Distinct transcripts are present at defined ratios in the spike-in control allowing direct visualization of over and under-representation of transcripts. Within the SIRV spike-ins, the distinct transcripts were largely at equal ratios between kits and sites, though deviation from the expected values is observed (Fig. 5b). The SMARTer Pico kit was particularly susceptible to variation, possibly due to the low total input (1:100th of the other kits), and some transcripts (e.g. purple at 1/4×) show loss of signal in the degraded sample. By comparison, the ERCC spike-ins showed significantly more variability across sites, even within the intact RNA samples (Additional file 5: Figure S4). Overall, the Lexogen and Takara/Clontech RiboGone kits generally had the most consistent and even performance on both the ERCC and SIRV spike-in controls across their test sites for intact samples.

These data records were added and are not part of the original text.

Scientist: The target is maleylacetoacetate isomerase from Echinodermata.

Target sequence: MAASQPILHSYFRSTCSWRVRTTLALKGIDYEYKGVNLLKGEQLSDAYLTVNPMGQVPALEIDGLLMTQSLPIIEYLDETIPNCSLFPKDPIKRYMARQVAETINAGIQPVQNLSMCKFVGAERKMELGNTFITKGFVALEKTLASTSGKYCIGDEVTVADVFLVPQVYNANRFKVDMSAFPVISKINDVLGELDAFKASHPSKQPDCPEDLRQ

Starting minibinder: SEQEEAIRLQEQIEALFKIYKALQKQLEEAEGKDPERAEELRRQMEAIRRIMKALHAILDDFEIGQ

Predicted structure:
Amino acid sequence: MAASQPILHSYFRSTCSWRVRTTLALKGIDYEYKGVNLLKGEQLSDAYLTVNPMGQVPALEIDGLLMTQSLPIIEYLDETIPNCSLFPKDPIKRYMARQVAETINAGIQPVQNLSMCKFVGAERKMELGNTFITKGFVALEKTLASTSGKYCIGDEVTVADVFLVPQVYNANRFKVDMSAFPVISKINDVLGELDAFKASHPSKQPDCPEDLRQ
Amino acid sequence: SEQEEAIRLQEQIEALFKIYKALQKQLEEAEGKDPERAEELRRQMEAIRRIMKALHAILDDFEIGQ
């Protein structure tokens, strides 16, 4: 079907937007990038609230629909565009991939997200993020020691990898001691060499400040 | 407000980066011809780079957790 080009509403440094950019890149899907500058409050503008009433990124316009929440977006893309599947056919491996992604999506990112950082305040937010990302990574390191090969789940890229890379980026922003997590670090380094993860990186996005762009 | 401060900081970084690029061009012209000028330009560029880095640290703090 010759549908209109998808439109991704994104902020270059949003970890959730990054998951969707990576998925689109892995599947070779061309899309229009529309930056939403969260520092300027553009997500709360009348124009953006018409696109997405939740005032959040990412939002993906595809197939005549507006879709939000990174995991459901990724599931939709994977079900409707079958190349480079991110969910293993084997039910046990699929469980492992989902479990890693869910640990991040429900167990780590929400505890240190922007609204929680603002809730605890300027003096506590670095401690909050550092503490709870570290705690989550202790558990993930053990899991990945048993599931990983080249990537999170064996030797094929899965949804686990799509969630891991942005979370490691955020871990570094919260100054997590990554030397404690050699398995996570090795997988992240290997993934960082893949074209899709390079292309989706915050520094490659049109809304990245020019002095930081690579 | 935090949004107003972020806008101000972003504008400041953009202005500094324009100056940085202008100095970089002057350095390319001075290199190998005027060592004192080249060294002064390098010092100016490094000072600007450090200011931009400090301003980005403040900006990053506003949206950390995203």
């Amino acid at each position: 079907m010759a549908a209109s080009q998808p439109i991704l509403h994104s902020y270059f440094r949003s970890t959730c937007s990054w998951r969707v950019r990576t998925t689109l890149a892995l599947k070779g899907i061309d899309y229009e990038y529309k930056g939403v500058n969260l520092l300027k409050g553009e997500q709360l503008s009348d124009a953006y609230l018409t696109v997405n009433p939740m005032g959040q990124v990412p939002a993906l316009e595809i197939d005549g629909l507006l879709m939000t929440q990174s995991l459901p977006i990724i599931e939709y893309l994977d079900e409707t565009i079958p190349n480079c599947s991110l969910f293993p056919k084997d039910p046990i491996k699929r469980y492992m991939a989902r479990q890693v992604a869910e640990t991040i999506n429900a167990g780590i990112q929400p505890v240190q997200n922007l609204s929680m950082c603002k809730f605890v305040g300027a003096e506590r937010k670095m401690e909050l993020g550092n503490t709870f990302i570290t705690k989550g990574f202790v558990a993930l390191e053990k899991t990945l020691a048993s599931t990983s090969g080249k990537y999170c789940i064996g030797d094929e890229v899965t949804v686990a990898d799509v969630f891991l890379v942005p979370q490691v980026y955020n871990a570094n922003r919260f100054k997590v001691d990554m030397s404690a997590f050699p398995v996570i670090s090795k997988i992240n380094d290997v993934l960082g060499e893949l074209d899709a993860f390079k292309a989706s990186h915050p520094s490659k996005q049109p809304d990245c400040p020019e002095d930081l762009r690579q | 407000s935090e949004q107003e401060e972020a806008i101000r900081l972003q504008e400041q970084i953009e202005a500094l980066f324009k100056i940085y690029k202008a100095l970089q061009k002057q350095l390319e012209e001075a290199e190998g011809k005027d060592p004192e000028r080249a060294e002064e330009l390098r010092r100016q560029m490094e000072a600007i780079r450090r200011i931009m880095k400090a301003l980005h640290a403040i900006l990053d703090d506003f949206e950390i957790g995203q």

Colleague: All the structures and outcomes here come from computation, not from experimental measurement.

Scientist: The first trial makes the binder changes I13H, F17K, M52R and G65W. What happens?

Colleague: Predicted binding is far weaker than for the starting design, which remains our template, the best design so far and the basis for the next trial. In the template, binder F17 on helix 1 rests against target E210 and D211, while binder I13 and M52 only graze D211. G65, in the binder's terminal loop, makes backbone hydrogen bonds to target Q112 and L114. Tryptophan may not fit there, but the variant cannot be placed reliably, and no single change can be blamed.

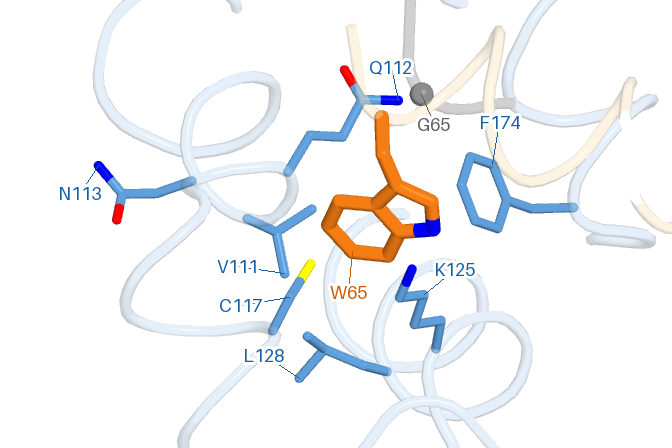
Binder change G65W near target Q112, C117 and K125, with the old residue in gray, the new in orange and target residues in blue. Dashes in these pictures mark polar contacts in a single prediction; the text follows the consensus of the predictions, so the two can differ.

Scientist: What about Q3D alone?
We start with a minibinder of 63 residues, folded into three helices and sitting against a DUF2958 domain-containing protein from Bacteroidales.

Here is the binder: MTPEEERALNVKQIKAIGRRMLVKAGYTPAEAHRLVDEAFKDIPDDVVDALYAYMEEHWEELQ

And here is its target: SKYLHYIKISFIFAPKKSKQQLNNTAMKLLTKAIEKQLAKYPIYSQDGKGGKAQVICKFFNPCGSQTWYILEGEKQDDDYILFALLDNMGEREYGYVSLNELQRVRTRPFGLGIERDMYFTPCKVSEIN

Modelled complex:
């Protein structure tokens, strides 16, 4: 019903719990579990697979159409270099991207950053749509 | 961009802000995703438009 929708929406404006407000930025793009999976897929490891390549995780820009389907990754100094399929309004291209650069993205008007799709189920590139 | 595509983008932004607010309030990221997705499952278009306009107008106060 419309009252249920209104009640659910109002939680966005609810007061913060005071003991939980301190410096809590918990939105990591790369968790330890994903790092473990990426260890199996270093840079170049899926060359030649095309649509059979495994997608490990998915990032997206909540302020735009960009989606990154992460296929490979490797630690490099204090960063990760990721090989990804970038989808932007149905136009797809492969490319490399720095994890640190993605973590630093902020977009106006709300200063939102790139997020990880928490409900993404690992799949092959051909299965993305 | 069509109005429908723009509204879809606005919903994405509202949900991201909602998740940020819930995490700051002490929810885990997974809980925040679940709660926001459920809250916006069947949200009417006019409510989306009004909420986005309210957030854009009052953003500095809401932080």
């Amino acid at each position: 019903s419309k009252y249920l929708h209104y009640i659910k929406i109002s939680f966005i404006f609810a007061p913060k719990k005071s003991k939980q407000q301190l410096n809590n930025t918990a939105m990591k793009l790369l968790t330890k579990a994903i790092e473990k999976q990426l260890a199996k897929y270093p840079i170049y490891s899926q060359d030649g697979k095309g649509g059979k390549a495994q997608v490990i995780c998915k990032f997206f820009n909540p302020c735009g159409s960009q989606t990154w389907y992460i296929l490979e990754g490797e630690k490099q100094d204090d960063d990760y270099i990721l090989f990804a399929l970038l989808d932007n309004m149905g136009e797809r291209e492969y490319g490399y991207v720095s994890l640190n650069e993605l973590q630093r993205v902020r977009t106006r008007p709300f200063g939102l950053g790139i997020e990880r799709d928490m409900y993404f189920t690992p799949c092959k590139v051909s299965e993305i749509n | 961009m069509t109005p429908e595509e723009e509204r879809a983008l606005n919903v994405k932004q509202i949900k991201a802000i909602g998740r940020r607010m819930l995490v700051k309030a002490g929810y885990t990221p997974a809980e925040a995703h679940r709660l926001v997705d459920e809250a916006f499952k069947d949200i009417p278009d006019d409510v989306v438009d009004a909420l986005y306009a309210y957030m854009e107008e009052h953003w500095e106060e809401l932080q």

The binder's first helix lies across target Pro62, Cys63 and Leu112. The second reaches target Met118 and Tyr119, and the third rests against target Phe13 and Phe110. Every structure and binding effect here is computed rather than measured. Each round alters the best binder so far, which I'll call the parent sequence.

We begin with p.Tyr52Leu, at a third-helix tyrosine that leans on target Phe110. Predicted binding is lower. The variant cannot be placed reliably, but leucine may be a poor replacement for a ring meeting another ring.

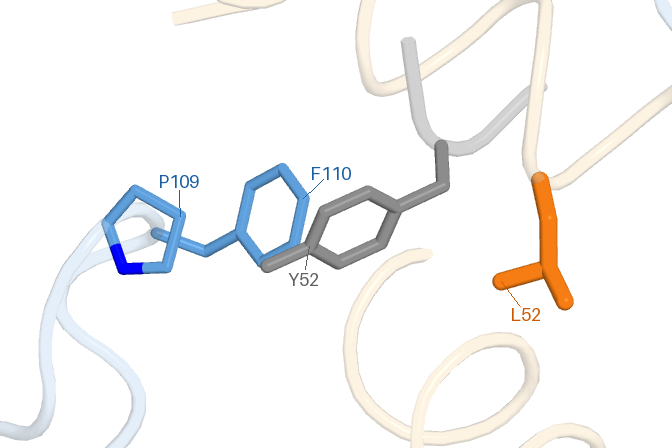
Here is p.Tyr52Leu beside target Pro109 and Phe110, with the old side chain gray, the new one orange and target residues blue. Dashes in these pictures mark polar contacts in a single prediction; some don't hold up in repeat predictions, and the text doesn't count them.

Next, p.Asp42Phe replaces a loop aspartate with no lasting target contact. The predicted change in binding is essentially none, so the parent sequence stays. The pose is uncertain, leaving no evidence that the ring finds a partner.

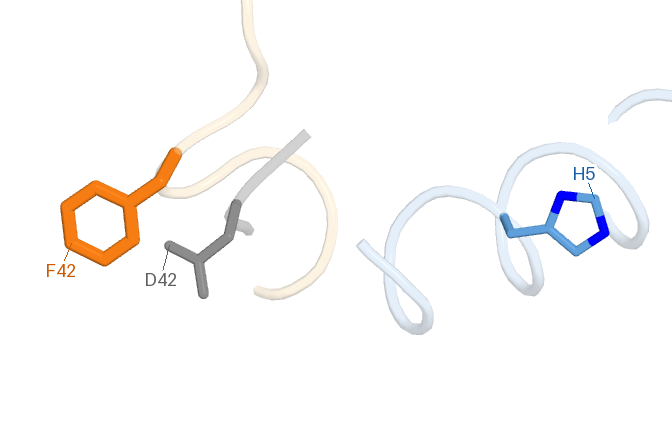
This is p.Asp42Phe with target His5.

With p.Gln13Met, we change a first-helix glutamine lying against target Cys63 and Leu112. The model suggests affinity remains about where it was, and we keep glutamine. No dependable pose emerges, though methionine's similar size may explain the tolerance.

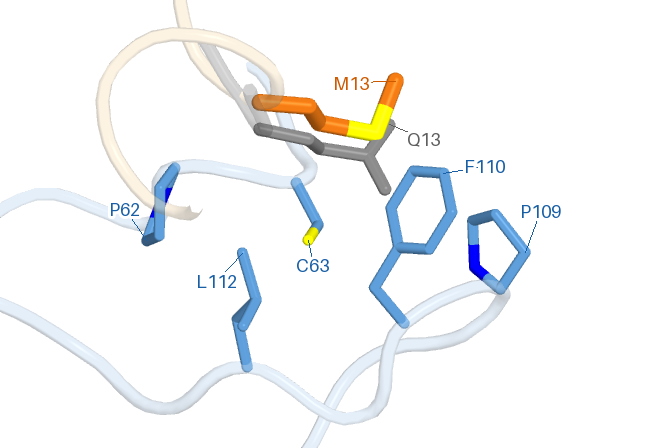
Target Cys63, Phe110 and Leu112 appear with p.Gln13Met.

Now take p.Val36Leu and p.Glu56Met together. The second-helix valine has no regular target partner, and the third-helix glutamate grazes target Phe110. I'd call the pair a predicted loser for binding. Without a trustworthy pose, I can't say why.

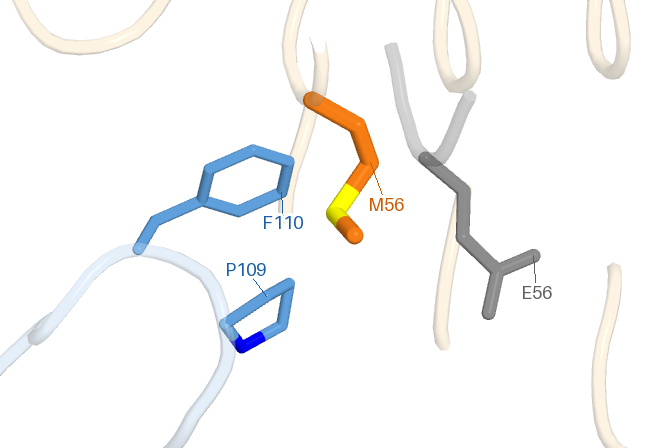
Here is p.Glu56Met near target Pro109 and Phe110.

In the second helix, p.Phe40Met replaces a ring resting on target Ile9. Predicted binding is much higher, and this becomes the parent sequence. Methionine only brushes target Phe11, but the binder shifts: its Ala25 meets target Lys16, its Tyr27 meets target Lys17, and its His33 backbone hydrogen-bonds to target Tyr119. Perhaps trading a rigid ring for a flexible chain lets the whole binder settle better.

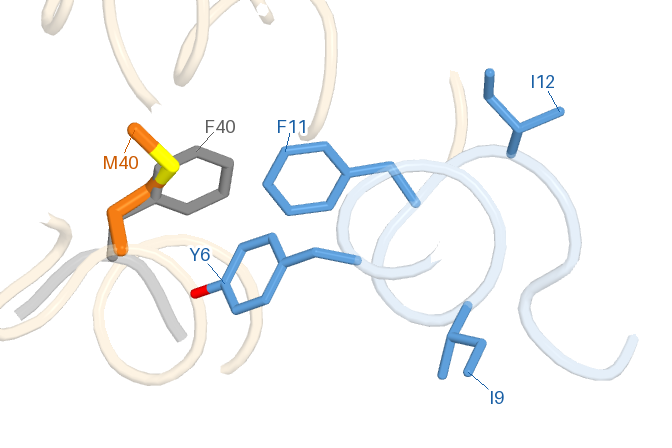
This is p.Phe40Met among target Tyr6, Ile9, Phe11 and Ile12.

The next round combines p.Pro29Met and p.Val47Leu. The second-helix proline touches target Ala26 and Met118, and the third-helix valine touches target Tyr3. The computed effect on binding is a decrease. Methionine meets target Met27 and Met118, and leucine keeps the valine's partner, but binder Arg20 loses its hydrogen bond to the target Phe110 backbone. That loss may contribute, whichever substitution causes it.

Using the transcript diversity within the SIRV spike-in control, we further examined the general trends observed with respect to transcript length, GC content, and abundance. The 50 highest expressed SIRV transcripts from the intact samples were individually quantified using STAR/RSEM and the TPMs normalized to the expected frequency of the transcripts. We then compared the normalized frequencies for all of the transcripts highest and lowest quintile for different parameters to look for differences. Randomly selected transcripts show minimal differences (Fig. 5c), nor do we observe biases when the transcripts are sorted by GC percentage or amount of expected transcript (Fig. 5e, f). Transcript length does appear to show a bias, with the longest 10 transcripts (len > 2200 nt) showing lower levels of detection than the shortest transcripts (len < 480 nt, Fig. 5d) and three of the poorest detected transcripts in the SIRVs are in the set of longest transcripts. However, the overall distribution remains very broad and size alone is not predictive of the behavior of the transcript.